* _Work required_
Excluding pictures, what does the listing below contain from the line with "Does this pair" up to and including the line with "What impact do", word for word?

* _Exercise data_
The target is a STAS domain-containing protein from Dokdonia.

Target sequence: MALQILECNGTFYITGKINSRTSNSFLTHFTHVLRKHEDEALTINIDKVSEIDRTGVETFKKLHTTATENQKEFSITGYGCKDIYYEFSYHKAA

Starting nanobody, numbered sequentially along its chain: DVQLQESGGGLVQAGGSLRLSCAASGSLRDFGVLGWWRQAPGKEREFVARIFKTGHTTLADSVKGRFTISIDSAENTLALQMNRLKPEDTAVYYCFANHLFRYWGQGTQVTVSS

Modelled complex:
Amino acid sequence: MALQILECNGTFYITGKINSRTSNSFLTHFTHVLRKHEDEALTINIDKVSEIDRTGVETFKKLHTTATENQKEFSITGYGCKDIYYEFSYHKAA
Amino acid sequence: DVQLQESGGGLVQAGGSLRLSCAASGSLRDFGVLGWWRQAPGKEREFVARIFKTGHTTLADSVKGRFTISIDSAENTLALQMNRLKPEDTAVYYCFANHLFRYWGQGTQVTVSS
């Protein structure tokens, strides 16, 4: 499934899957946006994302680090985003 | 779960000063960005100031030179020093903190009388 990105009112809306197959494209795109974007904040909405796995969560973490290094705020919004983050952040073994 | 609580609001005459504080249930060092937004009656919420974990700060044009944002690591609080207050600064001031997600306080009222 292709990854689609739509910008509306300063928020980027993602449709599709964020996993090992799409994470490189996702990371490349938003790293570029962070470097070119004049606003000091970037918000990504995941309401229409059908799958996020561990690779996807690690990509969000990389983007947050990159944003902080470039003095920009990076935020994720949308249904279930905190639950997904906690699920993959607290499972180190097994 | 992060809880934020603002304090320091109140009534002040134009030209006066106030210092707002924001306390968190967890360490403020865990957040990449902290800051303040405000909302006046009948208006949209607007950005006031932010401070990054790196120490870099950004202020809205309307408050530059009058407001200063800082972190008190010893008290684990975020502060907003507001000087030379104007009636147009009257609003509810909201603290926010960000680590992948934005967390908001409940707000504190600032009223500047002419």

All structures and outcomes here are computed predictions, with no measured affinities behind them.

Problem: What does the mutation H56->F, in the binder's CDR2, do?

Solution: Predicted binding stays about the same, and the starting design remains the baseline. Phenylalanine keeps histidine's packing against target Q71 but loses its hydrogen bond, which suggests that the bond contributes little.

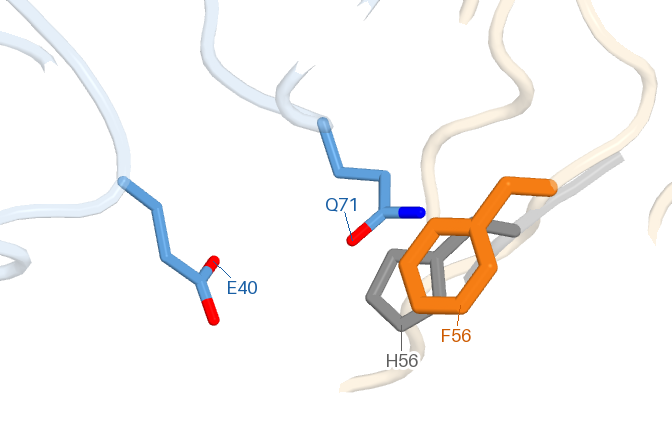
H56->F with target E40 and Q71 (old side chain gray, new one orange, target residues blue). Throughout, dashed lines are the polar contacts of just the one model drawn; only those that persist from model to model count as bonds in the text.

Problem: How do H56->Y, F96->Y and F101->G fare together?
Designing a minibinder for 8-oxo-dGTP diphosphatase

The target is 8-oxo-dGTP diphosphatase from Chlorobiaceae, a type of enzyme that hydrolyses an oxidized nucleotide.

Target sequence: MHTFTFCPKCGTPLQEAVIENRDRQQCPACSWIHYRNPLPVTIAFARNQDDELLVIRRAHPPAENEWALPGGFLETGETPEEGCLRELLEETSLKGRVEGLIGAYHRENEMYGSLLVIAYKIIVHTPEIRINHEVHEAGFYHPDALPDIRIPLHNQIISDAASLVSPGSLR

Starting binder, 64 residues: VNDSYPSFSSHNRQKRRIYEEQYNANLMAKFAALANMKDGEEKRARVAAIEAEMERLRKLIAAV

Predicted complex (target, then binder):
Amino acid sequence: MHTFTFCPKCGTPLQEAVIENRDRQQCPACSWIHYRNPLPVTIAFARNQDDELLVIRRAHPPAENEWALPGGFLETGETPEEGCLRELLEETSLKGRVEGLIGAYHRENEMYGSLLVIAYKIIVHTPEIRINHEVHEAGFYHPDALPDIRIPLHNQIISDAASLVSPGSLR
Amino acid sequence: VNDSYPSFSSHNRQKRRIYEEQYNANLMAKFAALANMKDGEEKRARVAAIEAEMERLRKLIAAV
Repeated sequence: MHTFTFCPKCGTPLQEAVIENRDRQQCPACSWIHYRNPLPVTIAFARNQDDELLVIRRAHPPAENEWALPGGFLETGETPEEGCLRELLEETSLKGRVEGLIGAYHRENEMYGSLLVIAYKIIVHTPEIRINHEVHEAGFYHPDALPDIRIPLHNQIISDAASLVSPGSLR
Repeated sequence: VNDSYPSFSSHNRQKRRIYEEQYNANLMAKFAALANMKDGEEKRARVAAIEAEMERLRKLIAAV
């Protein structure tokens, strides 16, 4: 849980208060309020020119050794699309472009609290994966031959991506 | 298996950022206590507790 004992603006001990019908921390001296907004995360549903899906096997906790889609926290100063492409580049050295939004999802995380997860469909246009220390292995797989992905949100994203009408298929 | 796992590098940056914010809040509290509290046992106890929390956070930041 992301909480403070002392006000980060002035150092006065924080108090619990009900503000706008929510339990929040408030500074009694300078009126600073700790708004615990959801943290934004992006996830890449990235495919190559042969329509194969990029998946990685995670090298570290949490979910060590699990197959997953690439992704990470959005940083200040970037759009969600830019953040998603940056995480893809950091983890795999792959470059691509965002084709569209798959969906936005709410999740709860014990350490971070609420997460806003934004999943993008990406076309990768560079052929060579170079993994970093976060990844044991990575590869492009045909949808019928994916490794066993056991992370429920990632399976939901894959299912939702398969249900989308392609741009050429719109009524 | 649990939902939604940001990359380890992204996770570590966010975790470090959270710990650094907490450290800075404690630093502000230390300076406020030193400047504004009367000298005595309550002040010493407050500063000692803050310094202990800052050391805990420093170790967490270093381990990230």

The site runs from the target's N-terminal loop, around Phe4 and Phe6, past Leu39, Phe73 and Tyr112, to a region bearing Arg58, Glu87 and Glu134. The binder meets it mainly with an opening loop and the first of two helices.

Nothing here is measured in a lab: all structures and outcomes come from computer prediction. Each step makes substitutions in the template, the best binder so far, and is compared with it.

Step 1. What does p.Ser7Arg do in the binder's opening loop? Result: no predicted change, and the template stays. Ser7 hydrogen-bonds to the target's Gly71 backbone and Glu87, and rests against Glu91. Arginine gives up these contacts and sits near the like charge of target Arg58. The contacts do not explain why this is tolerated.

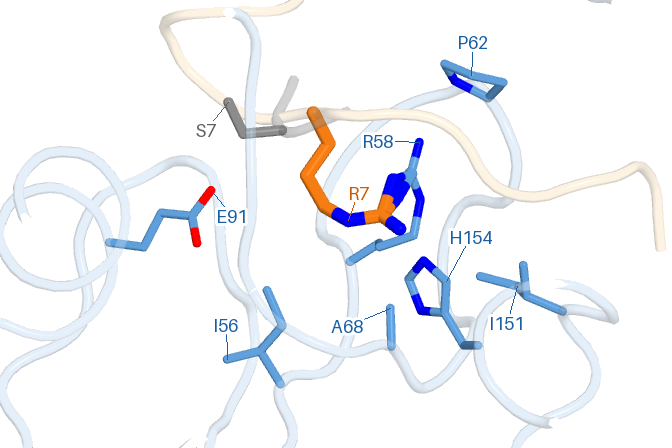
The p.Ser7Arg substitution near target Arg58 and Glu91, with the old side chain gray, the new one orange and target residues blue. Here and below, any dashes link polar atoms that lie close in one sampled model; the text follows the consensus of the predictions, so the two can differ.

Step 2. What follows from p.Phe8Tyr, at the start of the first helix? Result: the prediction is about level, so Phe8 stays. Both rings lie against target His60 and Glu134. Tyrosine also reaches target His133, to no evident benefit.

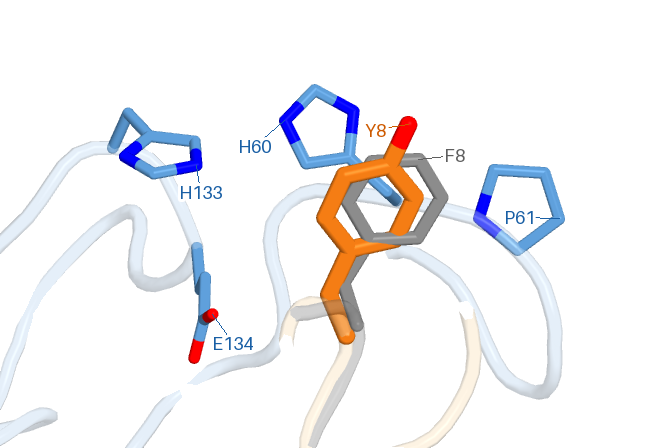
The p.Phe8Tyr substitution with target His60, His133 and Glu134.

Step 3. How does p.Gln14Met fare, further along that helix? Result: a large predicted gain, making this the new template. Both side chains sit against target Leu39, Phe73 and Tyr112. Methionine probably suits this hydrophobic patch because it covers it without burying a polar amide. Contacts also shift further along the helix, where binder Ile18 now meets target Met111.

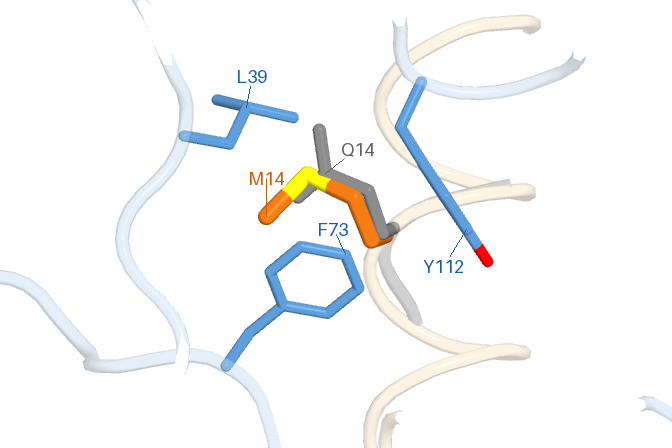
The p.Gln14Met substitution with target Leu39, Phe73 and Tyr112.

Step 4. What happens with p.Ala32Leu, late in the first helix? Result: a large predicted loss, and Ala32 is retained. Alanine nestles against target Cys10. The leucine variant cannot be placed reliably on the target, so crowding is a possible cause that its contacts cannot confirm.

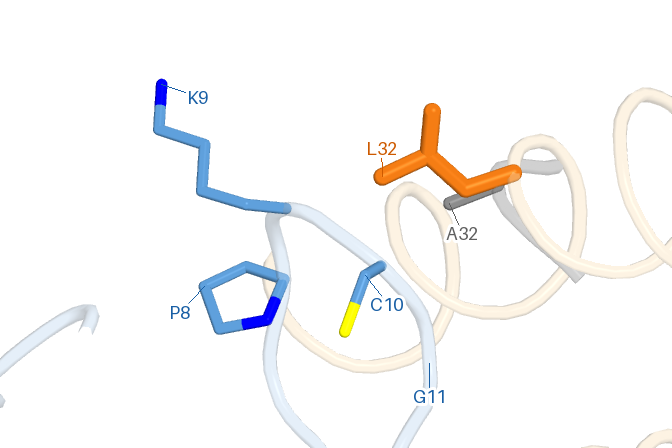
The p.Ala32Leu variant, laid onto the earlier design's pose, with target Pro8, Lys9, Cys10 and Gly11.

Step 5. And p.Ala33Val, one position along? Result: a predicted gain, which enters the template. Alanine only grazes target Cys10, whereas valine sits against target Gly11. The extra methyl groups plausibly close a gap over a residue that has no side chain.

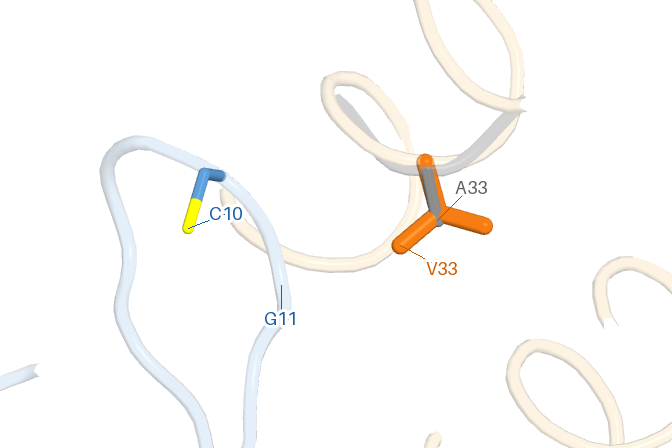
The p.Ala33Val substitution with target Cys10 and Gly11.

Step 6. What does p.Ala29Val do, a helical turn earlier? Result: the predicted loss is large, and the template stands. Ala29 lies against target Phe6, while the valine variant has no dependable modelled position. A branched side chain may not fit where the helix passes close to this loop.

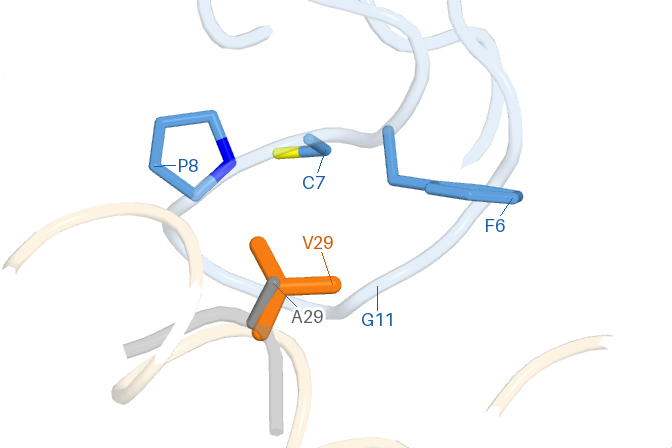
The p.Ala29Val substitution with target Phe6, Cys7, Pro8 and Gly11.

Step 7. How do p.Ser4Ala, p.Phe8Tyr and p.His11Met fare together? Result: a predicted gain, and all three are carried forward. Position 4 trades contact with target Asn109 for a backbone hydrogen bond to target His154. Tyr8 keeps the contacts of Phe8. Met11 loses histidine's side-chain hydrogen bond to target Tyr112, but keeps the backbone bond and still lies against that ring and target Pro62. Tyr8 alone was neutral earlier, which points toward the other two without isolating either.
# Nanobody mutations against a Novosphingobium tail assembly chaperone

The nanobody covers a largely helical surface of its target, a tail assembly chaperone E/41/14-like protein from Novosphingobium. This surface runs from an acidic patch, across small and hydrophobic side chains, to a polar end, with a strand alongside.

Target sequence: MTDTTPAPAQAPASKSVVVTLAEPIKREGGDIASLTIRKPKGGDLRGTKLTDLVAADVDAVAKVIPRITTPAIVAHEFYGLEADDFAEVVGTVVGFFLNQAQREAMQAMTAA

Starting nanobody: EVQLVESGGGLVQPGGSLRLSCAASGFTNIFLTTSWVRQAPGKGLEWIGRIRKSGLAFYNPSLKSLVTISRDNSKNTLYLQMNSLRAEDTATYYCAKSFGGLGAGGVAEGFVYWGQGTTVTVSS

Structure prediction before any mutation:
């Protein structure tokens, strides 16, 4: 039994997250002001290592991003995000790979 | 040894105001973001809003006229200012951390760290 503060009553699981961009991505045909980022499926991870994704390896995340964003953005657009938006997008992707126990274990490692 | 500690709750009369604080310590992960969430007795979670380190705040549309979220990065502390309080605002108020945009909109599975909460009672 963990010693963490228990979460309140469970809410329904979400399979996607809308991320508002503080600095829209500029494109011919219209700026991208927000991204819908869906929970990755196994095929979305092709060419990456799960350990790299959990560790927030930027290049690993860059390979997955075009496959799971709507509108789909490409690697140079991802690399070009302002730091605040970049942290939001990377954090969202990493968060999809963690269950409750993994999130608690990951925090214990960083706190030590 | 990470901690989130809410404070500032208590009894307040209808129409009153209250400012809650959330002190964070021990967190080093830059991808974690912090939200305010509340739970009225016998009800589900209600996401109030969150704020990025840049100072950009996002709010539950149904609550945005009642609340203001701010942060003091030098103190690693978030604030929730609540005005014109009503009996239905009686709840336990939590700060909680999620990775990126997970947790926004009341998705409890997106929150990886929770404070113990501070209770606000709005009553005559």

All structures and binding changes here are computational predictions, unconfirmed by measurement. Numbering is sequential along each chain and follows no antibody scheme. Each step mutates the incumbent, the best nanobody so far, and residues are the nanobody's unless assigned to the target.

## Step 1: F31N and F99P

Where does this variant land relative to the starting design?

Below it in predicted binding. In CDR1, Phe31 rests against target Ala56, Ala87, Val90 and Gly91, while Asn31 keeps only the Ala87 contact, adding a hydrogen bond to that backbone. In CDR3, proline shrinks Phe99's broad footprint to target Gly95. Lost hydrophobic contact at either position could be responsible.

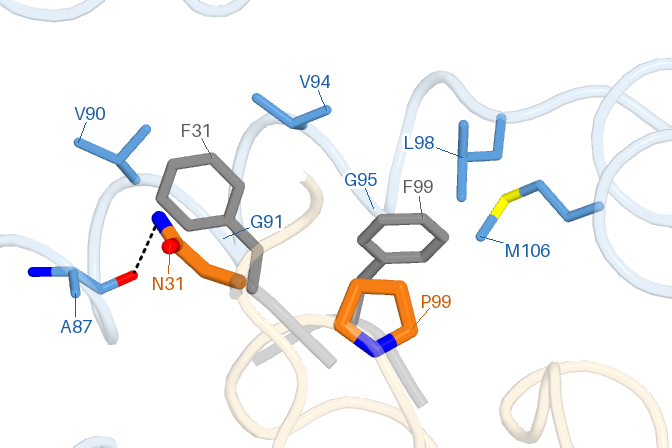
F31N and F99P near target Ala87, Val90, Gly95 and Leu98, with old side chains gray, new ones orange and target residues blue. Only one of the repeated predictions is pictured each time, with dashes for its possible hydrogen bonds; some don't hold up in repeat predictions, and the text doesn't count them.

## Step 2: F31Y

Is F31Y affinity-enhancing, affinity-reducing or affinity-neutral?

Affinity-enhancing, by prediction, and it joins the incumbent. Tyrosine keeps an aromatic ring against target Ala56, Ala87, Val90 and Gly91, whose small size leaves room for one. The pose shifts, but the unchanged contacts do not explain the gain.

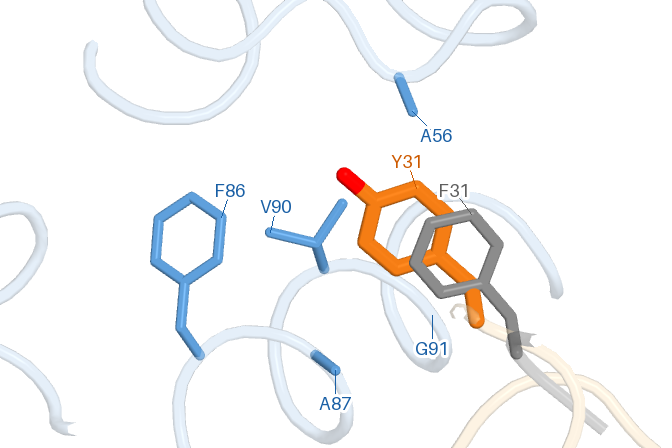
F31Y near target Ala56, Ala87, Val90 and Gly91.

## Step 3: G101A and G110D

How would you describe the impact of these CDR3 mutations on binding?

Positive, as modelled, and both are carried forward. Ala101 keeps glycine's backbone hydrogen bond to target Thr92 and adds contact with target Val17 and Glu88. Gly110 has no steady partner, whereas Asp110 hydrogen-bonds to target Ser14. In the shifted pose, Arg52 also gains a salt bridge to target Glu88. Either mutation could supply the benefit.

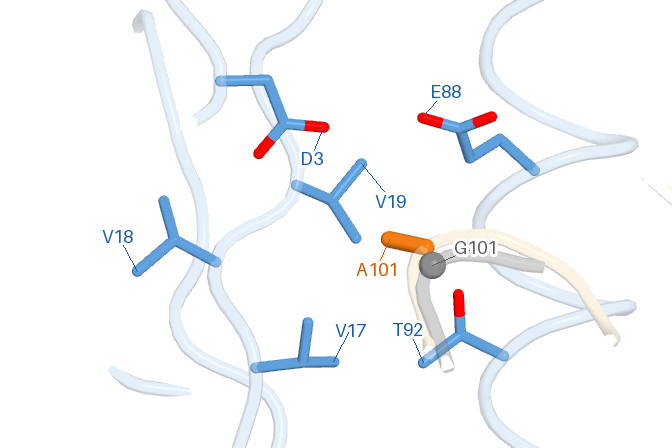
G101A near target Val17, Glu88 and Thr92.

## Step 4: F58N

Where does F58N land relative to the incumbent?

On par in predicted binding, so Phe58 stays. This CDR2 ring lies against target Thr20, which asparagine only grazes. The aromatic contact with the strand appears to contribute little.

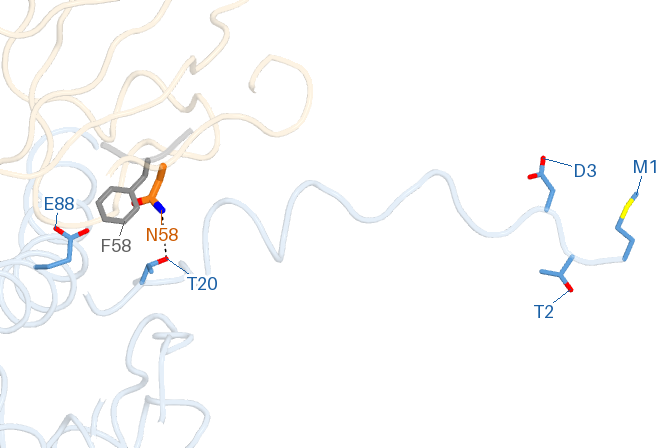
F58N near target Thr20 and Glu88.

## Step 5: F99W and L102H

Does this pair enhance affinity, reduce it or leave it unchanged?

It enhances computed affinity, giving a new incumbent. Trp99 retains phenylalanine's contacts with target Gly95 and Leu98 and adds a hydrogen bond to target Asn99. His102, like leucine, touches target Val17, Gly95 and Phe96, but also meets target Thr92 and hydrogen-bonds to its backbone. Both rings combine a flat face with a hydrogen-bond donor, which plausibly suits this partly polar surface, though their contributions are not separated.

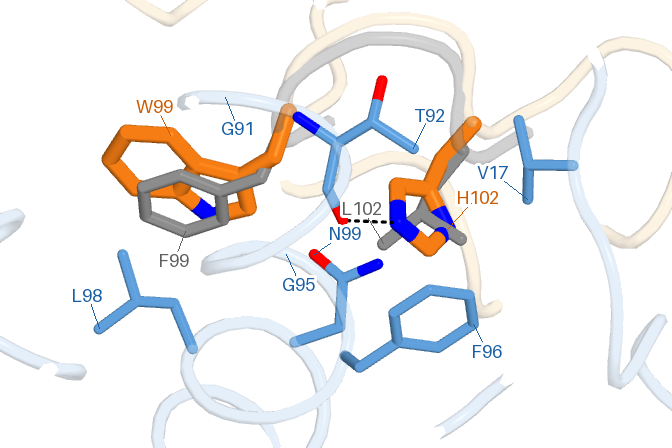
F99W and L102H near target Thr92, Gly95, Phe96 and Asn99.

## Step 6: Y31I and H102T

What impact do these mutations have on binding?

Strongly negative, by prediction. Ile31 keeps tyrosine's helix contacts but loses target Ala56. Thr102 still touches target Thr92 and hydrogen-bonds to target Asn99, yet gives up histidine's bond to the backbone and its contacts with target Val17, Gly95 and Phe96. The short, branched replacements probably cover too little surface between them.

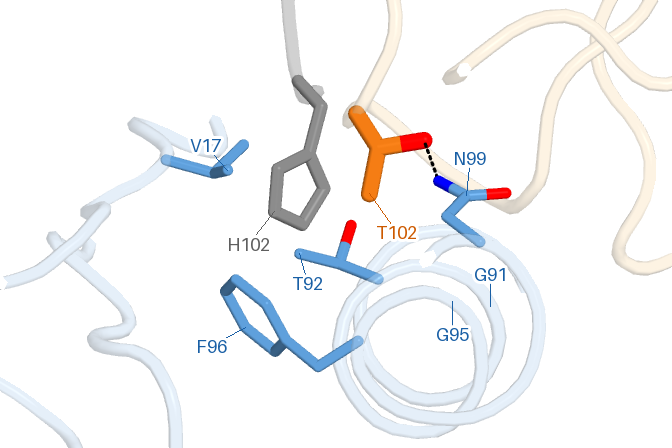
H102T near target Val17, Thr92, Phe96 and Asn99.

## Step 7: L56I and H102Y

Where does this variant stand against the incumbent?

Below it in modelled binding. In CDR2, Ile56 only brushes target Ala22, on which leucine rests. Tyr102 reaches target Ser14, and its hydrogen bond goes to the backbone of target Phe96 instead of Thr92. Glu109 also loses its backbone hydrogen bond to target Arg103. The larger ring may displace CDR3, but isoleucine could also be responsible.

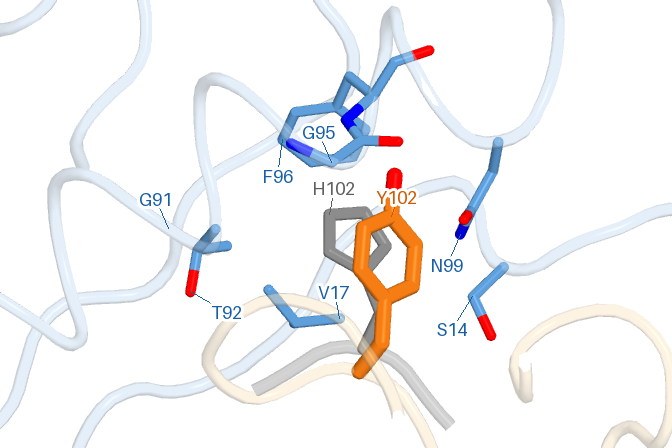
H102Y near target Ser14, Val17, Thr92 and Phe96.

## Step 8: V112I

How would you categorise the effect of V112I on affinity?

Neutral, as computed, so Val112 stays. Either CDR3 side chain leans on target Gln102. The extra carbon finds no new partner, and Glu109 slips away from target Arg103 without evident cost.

* _Your response_
Does this pair enhance affinity, reduce it or leave it unchanged?

It enhances computed affinity, giving a new incumbent. Trp99 retains phenylalanine's contacts with target Gly95 and Leu98 and adds a hydrogen bond to target Asn99. His102, like leucine, touches target Val17, Gly95 and Phe96, but also meets target Thr92 and hydrogen-bonds to its backbone. Both rings combine a flat face with a hydrogen-bond donor, which plausibly suits this partly polar surface, though their contributions are not separated.

F99W and L102H near target Thr92, Gly95, Phe96 and Asn99.

## Step 6: Y31I and H102T

What impact do these mutations have on binding?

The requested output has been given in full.